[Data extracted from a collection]
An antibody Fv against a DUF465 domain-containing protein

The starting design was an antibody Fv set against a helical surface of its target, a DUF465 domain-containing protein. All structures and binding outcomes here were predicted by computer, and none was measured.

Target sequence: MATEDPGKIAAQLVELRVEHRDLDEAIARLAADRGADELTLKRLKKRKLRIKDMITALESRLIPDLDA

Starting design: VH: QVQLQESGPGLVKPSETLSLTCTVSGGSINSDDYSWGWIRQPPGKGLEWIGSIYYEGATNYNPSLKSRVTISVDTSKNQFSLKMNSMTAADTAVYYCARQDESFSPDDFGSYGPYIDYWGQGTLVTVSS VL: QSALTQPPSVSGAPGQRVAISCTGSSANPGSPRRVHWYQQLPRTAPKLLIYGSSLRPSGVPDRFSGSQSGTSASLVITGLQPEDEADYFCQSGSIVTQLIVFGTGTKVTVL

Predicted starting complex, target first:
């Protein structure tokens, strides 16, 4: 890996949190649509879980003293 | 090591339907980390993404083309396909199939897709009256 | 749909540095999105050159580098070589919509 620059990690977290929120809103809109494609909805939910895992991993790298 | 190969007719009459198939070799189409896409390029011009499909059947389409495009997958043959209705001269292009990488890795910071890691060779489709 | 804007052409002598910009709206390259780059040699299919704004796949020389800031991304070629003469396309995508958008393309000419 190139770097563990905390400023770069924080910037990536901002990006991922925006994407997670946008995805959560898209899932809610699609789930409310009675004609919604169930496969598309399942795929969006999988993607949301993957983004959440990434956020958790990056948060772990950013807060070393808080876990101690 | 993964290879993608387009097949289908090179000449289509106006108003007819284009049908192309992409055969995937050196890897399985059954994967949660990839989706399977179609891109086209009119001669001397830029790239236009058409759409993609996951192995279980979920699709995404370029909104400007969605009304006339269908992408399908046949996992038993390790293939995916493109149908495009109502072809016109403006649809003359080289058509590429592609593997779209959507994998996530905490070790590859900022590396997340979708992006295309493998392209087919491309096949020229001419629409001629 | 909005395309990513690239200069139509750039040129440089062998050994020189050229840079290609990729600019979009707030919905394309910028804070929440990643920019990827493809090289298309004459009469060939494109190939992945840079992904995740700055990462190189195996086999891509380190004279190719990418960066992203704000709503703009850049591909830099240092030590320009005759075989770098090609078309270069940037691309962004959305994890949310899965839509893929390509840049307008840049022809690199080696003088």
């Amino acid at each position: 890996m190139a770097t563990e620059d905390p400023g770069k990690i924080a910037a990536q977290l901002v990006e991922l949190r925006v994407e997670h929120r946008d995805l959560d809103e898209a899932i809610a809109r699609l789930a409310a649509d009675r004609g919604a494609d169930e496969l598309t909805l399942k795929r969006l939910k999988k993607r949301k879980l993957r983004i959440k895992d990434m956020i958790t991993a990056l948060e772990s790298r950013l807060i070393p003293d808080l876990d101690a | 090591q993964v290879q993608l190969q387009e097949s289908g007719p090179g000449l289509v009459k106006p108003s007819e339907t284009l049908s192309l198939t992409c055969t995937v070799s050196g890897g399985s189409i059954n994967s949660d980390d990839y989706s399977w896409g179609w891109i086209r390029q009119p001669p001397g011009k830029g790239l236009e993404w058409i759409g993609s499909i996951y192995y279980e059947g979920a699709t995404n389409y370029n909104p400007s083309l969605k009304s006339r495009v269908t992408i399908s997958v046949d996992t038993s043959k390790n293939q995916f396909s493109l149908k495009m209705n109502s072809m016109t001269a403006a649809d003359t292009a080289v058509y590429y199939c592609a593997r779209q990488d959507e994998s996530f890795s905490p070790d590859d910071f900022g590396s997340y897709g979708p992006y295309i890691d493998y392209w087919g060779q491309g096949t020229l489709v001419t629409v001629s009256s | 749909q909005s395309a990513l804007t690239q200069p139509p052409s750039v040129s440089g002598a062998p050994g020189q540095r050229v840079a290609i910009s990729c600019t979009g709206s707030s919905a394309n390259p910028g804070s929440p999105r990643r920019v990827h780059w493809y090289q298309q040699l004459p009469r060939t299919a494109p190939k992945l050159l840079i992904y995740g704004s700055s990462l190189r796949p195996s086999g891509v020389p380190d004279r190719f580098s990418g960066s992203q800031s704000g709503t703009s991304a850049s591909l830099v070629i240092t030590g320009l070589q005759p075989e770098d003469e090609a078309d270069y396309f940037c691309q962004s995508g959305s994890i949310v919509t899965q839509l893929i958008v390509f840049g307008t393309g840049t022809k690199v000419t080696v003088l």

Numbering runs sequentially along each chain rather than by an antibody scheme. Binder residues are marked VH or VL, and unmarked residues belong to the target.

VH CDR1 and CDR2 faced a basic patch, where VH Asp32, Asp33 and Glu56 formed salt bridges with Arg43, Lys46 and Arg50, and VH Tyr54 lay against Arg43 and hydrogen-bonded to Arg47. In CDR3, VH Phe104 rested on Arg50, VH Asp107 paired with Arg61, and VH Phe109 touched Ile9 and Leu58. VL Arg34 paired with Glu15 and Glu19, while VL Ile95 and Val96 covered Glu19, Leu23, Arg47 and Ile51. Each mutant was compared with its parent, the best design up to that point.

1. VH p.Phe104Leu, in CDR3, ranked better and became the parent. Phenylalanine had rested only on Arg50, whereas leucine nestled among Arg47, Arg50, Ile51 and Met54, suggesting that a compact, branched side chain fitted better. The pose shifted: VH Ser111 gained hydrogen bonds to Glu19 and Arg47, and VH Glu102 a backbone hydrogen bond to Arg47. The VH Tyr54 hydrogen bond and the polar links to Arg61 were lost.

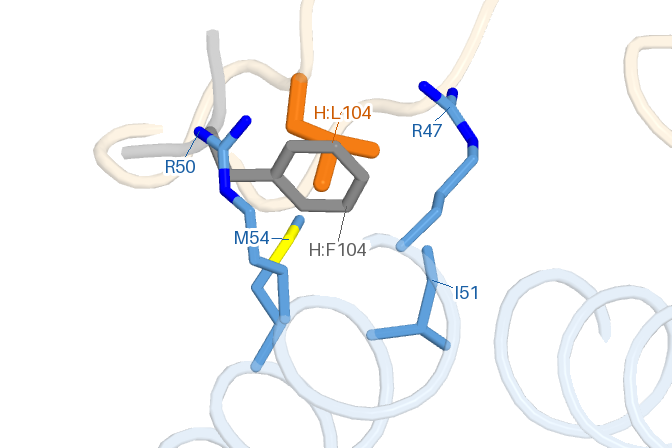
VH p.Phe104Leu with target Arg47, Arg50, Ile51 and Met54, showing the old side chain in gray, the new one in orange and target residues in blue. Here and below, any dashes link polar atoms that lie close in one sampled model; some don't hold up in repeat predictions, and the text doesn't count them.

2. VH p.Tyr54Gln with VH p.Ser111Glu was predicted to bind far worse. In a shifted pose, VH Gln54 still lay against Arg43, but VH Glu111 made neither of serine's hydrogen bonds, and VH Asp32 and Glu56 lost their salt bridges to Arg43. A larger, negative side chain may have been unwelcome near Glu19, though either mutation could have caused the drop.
==
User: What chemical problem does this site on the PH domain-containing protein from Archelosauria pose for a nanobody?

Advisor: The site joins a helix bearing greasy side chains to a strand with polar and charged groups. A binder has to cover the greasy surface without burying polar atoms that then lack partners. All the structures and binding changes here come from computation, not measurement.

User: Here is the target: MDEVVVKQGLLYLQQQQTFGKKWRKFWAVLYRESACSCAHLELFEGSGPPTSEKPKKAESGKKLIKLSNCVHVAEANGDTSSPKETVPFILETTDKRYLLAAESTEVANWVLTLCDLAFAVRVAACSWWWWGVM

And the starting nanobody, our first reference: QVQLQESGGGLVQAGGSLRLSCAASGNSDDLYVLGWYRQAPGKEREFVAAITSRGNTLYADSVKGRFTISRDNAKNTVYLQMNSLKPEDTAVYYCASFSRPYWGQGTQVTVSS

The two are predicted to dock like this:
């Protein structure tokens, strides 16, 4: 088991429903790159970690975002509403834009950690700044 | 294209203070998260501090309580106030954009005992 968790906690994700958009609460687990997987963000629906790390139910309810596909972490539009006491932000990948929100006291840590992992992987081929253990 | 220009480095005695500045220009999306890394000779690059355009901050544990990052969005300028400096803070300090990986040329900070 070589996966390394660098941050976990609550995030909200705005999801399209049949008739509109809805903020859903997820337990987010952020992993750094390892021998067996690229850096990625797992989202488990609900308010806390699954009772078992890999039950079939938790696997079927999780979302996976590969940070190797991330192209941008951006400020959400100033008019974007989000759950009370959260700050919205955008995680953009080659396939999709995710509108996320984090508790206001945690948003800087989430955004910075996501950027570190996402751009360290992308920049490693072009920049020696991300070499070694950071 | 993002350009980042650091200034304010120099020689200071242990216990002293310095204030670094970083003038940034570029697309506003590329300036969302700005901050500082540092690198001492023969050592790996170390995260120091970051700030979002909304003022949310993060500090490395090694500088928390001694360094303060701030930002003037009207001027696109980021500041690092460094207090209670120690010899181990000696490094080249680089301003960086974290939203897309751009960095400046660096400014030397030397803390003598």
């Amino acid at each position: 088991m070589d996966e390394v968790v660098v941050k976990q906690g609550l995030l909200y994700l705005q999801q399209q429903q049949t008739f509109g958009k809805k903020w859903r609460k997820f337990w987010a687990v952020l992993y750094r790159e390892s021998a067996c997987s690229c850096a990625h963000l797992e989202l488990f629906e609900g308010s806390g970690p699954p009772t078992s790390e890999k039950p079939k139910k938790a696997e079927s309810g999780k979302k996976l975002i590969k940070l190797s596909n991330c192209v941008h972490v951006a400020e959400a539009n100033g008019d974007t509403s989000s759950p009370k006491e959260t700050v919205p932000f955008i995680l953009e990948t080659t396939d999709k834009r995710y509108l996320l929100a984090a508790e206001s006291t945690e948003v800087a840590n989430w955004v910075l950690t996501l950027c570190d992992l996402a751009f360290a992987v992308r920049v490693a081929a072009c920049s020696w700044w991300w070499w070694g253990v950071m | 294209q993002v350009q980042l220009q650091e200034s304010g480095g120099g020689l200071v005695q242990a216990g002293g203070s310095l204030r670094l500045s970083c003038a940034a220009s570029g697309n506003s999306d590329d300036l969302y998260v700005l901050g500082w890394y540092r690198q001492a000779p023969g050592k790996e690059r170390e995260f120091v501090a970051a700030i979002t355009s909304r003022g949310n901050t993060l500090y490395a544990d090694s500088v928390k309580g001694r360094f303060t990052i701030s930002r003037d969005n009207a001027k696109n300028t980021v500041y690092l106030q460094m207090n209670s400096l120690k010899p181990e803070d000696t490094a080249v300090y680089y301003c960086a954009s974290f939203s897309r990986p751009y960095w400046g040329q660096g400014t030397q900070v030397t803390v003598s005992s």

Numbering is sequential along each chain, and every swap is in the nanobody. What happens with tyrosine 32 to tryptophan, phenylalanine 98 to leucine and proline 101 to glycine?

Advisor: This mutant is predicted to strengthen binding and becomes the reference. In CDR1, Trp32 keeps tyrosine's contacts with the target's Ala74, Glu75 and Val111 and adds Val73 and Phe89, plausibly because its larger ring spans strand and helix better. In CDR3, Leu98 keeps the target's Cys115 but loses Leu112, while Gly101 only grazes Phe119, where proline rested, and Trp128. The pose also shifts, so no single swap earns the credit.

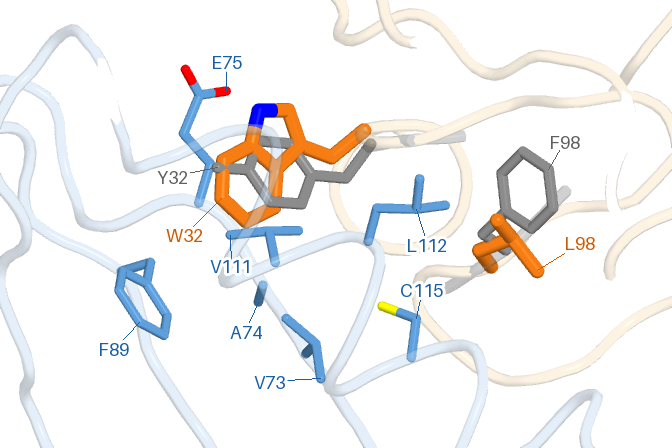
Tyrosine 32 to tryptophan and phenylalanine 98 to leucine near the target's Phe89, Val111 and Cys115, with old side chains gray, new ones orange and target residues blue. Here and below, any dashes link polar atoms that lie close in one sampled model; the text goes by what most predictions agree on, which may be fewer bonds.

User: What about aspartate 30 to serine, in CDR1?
---
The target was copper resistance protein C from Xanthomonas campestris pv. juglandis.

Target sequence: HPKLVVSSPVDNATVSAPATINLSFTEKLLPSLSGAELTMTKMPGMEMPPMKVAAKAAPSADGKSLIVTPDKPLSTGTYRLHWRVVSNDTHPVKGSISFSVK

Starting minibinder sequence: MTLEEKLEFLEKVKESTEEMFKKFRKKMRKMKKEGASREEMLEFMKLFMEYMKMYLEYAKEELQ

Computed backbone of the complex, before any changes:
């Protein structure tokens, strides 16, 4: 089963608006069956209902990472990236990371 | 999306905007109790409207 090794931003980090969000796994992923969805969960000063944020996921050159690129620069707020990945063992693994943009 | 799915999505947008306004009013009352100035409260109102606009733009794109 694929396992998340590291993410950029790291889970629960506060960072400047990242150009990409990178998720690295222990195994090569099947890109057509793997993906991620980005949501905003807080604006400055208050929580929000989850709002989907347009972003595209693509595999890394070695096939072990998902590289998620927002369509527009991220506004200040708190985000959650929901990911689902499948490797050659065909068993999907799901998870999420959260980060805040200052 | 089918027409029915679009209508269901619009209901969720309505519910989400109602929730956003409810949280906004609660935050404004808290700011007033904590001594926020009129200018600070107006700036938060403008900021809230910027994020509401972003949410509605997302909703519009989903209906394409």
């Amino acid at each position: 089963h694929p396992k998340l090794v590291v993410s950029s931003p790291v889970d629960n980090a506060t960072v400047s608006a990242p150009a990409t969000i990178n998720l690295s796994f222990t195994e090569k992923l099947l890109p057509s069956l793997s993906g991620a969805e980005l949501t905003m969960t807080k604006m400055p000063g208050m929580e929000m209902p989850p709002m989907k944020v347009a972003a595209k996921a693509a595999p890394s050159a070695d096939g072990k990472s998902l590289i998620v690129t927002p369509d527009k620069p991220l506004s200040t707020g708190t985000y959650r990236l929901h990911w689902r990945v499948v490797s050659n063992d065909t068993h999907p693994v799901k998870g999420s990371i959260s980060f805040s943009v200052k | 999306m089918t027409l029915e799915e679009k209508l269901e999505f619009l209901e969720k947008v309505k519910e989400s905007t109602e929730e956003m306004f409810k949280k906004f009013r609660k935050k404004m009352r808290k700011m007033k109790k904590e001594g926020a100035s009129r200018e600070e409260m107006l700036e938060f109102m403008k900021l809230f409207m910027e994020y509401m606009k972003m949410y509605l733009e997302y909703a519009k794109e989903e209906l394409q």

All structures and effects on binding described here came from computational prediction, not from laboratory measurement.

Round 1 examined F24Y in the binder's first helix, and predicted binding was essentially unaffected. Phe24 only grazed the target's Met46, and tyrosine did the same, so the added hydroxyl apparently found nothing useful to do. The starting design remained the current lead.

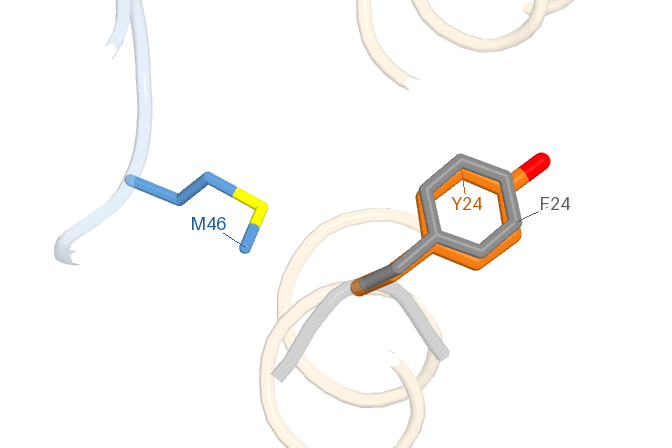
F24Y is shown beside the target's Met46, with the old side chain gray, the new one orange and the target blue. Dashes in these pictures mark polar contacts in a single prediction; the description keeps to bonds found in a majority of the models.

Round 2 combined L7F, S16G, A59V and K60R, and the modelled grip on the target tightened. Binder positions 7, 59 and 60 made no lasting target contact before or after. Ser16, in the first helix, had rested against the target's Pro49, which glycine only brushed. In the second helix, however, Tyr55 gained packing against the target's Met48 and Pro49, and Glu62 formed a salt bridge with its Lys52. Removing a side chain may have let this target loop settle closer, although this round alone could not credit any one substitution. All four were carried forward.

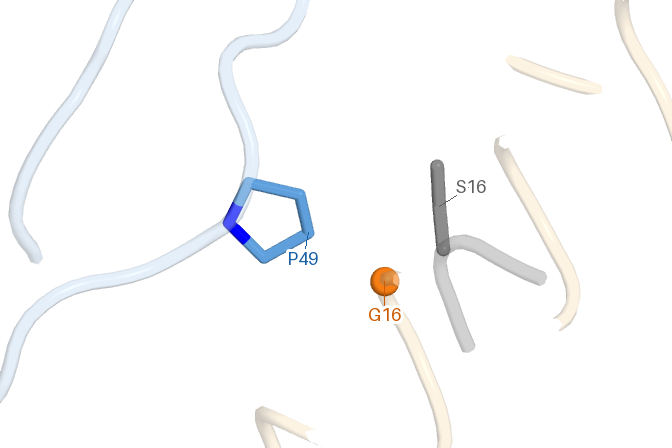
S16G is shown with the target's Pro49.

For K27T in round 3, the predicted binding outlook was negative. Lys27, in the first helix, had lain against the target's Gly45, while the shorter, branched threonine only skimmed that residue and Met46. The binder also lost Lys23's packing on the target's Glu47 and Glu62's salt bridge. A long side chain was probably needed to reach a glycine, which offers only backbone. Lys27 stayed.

#### EXERCISE DETAILS
Copy every line of the data that holds the string "below".

#### RESPONSE TO THIS EXERCISE
VH p.Phe104Leu with target Arg47, Arg50, Ile51 and Met54, showing the old side chain in gray, the new one in orange and target residues in blue. Here and below, any dashes link polar atoms that lie close in one sampled model; some don't hold up in repeat predictions, and the text doesn't count them.
Tyrosine 32 to tryptophan and phenylalanine 98 to leucine near the target's Phe89, Val111 and Cys115, with old side chains gray, new ones orange and target residues blue. Here and below, any dashes link polar atoms that lie close in one sampled model; the text goes by what most predictions agree on, which may be fewer bonds.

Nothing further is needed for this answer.